After weeks of restrictions on curbing the spread of the corona virus, government easing has been proceeding at the speed of light since last week. Of course, I am very happy that a little more normalcy returns to my life. However, I notice that the events of the past few weeks have left their mark on me and my loved ones.
Our different approaches to life in general and to problem situations in particular, which we had before the Corona crisis, have now apparently increased. Deliberate girlfriends are currently behaving even more cautiously, for some it almost takes compulsive moves if they continue to rush to shopping at 7 a.m. or wince at the sight of crowds of people in squares.
Other girlfriends can hardly be kept after the extreme restrictions. So while my friend was sitting in her favorite restaurant on the first possible appointment last Wednesday, booked the appointment for the pedicure and was planning her summer vacation, I still have a hard time with such promotions.
I notice that I am not yet relaxed enough in my head for decisions of this kind am. And even if the current easing now "allow" me a lot and I am now allowed to go to restaurants, cafés or shops again, I apparently still need some time to get out of my cautious "The day, the worry" strategy of the past few weeks for me find out.

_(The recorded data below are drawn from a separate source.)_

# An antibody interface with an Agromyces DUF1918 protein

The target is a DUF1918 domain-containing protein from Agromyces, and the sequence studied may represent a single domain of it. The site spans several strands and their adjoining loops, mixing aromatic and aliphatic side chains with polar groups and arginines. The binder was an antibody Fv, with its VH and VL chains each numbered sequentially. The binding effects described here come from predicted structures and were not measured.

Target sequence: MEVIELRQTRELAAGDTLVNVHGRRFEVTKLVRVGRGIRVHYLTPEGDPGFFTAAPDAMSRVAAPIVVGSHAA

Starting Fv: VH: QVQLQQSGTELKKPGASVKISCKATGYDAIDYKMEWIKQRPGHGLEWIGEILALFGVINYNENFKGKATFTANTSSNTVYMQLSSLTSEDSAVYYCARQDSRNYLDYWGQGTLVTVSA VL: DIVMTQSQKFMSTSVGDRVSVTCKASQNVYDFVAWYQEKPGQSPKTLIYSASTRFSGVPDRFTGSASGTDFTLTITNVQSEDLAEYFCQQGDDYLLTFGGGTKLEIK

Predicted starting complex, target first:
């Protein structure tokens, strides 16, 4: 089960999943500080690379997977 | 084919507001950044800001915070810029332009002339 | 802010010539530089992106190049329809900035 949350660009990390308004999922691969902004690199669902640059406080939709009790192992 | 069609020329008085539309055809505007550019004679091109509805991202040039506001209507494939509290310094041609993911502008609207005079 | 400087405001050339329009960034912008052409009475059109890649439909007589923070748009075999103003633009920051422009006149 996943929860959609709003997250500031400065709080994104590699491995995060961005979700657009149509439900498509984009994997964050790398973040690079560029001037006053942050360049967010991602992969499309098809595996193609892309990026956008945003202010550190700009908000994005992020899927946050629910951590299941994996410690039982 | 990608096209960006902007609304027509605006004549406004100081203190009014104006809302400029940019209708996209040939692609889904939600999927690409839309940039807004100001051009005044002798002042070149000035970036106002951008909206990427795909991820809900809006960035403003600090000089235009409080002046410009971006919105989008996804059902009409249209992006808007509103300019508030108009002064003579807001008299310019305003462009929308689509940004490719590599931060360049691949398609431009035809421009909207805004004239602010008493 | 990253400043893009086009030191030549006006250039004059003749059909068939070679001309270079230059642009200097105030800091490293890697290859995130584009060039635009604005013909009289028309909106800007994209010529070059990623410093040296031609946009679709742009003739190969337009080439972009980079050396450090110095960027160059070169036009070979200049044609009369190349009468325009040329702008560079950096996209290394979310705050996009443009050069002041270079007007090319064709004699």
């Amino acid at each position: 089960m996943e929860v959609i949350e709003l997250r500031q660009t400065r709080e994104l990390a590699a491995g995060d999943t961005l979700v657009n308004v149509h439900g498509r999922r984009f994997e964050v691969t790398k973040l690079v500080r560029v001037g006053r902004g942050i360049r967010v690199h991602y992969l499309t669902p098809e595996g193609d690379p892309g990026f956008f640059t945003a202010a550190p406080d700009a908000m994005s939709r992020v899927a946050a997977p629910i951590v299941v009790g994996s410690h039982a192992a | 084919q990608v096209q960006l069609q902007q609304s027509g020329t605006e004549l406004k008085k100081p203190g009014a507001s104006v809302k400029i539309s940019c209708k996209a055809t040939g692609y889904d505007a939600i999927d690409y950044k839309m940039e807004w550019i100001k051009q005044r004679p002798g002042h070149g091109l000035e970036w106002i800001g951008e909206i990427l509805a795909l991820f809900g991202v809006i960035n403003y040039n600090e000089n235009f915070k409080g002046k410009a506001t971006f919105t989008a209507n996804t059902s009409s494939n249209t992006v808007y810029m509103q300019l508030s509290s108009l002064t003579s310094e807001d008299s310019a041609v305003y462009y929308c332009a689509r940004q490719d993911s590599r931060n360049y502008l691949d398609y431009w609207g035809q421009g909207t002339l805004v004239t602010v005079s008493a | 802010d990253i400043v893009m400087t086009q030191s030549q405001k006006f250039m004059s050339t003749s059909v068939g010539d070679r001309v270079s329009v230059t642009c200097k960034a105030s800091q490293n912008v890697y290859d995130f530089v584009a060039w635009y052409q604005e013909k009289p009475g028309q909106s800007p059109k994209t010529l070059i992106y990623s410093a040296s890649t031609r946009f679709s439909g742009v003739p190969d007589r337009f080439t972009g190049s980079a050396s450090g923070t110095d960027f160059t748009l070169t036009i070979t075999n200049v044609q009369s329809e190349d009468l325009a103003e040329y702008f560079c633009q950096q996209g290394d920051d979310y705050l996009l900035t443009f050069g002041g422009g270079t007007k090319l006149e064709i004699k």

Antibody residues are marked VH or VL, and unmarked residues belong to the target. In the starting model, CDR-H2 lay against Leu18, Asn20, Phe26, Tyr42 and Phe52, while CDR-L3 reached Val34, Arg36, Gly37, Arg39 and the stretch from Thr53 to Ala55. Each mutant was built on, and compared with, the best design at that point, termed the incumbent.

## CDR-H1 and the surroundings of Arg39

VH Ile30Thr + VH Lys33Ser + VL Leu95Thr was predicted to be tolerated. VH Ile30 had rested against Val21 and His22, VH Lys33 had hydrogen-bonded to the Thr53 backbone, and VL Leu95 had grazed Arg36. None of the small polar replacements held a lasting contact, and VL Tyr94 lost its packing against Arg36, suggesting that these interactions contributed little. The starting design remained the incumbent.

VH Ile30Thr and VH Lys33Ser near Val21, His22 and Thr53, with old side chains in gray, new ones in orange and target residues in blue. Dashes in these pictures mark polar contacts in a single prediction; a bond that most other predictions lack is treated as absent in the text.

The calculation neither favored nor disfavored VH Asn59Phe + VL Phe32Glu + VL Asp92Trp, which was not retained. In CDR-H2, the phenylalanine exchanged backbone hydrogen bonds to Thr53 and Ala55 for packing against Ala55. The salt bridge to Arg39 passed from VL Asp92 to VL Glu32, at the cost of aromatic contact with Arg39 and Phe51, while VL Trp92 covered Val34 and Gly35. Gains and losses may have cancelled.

Perhaps it is also because I can finally decide for myself how much trust I have in the respective situation. After the time in which I have consciously adhered to the generally prescribed rules and prohibitions, the only possibility of being able to choose myself feels like a little more freedom, which I enjoy a lot. And as much as I miss my social life and the spontaneity I have become accustomed to, I am currently taking the time to individually decide when to do what again and at what pace. And that's good for me.